À l’entraînement, la même logique s’applique sans juge de course pour la vérifier :

  • Prévenir un proche du parcours prévu et de l’heure de retour estimée
  • Consulter la météo en altitude, différente de celle de la vallée
  • Emporter le téléphone chargé, dans une poche étanche
  • Garder une trace GPS sur la montre, le balisage d’entraînement n’existe pas
  • Renoncer et redescendre quand l’orage menace, sans état d’âme

Choisir un premier dossard cohérent

Le vocabulaire officiel aide à calibrer l’ambition. Le guide de l’organisateur de trail de la Fédération française d’athlétisme réserve l’appellation course nature aux épreuves de moins de 21 kilomètres, parle de trail découverte entre 21 et 42 kilomètres, de trail au-delà de 42 kilomètres et d’ultra-trail au-delà de 80 kilomètres. La plupart des premières expériences relèvent donc de la course nature, ce qui n’enlève rien à leur exigence.

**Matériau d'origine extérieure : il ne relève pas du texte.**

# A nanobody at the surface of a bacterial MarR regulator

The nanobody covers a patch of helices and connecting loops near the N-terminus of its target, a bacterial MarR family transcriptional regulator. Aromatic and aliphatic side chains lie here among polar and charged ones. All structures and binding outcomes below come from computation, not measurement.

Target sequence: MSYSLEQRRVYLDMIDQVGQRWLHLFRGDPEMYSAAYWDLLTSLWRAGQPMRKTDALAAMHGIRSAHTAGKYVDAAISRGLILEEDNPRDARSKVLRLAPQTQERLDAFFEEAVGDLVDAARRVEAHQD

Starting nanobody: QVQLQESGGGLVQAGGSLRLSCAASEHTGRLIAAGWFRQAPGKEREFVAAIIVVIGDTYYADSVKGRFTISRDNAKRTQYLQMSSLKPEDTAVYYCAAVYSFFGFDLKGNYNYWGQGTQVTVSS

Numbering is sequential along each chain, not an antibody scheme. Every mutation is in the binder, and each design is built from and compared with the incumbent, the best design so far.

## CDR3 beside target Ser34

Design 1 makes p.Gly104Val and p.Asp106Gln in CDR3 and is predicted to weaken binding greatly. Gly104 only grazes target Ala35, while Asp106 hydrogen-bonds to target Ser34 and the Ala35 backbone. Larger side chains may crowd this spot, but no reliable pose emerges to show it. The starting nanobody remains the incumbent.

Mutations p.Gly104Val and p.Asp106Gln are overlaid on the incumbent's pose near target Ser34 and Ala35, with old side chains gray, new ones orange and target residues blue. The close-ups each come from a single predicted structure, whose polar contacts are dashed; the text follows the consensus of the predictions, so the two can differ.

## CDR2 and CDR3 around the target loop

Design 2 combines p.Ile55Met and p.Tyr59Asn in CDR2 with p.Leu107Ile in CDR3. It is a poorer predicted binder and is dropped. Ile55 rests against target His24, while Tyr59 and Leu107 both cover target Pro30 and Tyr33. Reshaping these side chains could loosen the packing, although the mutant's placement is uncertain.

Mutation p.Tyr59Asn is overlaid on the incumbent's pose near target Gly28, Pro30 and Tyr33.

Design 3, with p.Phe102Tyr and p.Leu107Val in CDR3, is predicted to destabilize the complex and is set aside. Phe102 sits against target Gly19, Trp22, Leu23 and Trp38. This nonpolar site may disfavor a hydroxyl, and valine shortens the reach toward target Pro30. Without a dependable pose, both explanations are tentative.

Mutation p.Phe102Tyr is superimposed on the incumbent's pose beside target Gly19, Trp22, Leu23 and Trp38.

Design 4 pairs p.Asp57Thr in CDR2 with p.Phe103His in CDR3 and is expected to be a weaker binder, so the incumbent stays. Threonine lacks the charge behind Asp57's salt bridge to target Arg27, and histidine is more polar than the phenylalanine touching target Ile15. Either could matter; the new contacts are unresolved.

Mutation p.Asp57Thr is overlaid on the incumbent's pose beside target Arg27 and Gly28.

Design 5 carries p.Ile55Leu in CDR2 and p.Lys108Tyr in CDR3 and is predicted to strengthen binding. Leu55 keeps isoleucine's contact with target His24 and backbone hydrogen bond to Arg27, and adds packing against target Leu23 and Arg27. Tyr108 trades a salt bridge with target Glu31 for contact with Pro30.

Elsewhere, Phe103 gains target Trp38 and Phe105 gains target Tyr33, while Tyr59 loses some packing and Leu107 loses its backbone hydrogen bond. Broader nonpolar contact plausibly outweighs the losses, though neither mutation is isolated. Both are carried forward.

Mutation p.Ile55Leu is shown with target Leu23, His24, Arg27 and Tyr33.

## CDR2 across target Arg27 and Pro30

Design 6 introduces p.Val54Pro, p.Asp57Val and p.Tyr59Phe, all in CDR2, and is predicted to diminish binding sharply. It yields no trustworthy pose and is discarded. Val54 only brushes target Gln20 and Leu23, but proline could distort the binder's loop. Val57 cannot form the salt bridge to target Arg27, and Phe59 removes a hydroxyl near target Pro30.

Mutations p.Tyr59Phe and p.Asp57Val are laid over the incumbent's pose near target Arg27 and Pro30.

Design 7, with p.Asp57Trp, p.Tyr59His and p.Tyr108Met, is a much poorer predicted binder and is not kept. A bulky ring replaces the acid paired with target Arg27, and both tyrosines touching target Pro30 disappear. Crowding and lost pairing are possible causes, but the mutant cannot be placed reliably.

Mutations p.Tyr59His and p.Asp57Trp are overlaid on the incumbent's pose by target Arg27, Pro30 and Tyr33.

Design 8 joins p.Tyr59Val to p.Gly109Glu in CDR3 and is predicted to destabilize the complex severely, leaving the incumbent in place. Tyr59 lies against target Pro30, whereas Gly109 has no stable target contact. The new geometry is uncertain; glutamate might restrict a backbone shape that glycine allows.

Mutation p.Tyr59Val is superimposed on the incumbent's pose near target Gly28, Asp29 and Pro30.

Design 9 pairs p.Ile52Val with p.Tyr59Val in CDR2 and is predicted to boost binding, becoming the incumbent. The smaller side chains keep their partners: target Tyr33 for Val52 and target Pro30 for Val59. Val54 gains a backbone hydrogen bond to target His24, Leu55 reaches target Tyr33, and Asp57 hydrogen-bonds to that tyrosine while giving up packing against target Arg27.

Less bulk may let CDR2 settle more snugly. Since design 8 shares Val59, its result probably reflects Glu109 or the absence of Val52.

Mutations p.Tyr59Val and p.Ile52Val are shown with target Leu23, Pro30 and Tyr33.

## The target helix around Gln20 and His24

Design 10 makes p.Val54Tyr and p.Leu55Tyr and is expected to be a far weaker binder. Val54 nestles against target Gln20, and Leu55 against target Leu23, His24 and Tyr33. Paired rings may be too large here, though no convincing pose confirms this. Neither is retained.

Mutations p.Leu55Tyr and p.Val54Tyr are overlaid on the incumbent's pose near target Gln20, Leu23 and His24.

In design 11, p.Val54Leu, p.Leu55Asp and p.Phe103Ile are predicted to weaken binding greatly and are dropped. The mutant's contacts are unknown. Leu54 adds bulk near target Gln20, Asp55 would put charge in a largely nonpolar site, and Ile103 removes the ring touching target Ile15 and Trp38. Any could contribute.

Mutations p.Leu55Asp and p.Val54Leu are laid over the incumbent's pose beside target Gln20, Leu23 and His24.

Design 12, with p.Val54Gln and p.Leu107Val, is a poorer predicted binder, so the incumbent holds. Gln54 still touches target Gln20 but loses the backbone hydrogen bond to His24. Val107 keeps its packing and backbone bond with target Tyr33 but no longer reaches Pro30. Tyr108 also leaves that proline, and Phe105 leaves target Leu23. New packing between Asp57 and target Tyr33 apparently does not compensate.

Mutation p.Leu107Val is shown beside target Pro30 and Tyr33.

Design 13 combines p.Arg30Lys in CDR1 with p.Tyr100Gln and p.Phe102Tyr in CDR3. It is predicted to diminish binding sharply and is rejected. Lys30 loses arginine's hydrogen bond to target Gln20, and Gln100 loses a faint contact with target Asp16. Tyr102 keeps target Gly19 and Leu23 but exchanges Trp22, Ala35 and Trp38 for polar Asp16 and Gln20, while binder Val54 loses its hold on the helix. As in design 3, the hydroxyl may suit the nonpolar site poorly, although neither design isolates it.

Le marché ne manque pas d’occasions. Le baromètre finishers, étude menée conjointement par la Fédération française d’athlétisme et l’Union Sport et Cycle, recensait 2 006 événements trail en France en 2024, pour plus de 4 900 courses au total, soit une progression de 11 % par rapport à 2023. La barre du million de résultats enregistrés en trail a été franchie la même année.

Les critères d’un premier dossard bien choisi : une distance entre 10 et 15 kilomètres, un dénivelé sous les 600 mètres, un terrain décrit comme roulant, au moins un ravitaillement, et une barrière horaire généreuse. Repérer les rendez-vous à l’avance simplifie la planification, et le calendrier des grands événements sportifs en France donne une base pour caler un objectif à trois ou quatre mois.

Prochaine étape concrète : bloquez deux sorties par semaine sur un sentier vallonné pendant six semaines, dont une descente longue assumée à allure contrôlée. Vos jambes auront enregistré l’effet de séance répétée bien avant le jour du départ, et la première vraie descente cessera d’être une épreuve.